A last rhizomatic detour is a jump to the year 1837: Of the Refrain. A plateau that deals with territory and art. Deleuze and Guattari oppose Lorenz’s view that eg. aggressiveness is the basis of territory with its other factors like sexuality, hunting or building a place to live. The territorialising factor comes from somewhere else, from becoming- expressive of any proper qualities. That is why they ask the question if this becoming is not called Art and this the territory would be a result of art? These territorial marks are not figurative, representational but are readymades. They are expressions in the movement of territoriality.
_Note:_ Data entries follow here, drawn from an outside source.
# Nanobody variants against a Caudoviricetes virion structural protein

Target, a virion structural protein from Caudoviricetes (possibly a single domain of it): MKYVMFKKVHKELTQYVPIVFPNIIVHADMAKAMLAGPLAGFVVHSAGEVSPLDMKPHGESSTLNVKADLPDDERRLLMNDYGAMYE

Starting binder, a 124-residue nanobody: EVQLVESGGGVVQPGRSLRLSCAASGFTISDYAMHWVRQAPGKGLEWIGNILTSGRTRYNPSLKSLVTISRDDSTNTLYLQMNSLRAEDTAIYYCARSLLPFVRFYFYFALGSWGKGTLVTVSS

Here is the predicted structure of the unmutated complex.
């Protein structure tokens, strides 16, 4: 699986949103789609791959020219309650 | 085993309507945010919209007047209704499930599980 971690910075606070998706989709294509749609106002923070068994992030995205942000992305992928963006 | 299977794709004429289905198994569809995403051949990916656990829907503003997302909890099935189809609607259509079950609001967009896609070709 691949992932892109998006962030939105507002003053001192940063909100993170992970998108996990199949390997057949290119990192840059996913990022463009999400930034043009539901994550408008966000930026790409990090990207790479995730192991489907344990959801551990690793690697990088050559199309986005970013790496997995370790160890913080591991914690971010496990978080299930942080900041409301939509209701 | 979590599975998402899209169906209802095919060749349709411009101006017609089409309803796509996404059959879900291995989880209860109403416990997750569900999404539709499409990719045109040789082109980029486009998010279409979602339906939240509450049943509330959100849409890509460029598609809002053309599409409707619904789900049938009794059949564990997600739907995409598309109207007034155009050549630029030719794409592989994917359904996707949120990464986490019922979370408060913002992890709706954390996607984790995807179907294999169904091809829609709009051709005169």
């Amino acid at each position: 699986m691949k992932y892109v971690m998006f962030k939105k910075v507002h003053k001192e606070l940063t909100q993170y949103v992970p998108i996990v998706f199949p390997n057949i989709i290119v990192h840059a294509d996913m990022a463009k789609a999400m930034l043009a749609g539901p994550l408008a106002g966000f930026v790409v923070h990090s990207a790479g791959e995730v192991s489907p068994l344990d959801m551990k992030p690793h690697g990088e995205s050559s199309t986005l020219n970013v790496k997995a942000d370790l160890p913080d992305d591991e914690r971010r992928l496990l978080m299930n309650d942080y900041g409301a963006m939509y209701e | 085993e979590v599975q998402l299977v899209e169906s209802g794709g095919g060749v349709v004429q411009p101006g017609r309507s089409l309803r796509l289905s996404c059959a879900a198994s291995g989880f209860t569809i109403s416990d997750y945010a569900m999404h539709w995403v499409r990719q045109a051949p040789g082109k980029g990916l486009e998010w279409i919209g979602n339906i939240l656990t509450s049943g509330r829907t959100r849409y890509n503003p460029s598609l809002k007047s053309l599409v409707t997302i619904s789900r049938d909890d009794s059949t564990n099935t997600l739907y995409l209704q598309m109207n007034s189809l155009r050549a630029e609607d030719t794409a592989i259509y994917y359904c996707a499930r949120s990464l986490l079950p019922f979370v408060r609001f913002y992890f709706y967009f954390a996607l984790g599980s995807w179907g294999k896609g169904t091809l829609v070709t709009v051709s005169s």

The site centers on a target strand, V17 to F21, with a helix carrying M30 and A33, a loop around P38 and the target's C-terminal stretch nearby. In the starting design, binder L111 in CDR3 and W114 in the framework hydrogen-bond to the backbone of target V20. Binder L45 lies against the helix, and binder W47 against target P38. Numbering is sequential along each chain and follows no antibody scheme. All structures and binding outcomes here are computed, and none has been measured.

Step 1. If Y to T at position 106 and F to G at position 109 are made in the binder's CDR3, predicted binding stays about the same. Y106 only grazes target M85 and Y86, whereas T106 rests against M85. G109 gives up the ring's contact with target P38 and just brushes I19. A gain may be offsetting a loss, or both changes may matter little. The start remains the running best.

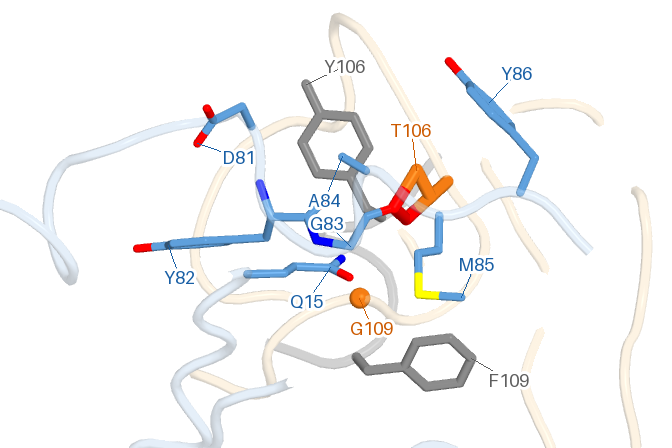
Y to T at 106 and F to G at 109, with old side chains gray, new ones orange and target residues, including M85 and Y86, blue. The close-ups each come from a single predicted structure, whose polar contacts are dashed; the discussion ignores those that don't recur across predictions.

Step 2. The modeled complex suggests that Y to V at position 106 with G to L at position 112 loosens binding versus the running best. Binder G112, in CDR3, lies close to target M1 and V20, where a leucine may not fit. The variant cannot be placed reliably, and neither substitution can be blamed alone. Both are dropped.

A territorial mark pre-exists its subject, or even better to say, does not encounter its content in a subject/object relationship.

AN INTRODUCTION

In this short sketch, the reader will by now have understood that he can pick any chapter in Thousand Plateaus and see a connection to aesthetics and problems of representation. We moved through the aesthetics of Deleuze and Guattari the same way they require us to read the book. Never to start at the beginning, but to find the beginning of Ariadne’s thread, using detours and short-cuts in the hope of finding the minotaur. They always pinpoint a dominant model (optical space, face - notably White Man’s face) and instead of creating a binary opposite, they introduce a minor mode (haptic space - that can be aural, tactical and optical, or defacialisation—that is both face and landscape) which at the same time weaken and encompass the dominant model. Aesthetics is not in the centre of their work, but only because their work has neither centre nor periphery. Aesthetics never stands alone to be pondered in itself. It is always tightly embroidered with politics and power. That is why whenever an artist or a philosopher grabs a copy of Thousand Plateaus and no matter which plateaux she steps onto, she cannot help but grasp the connection to aesthetics, with her eyes gleaming at the discovery of a new weapon, or a new challenge.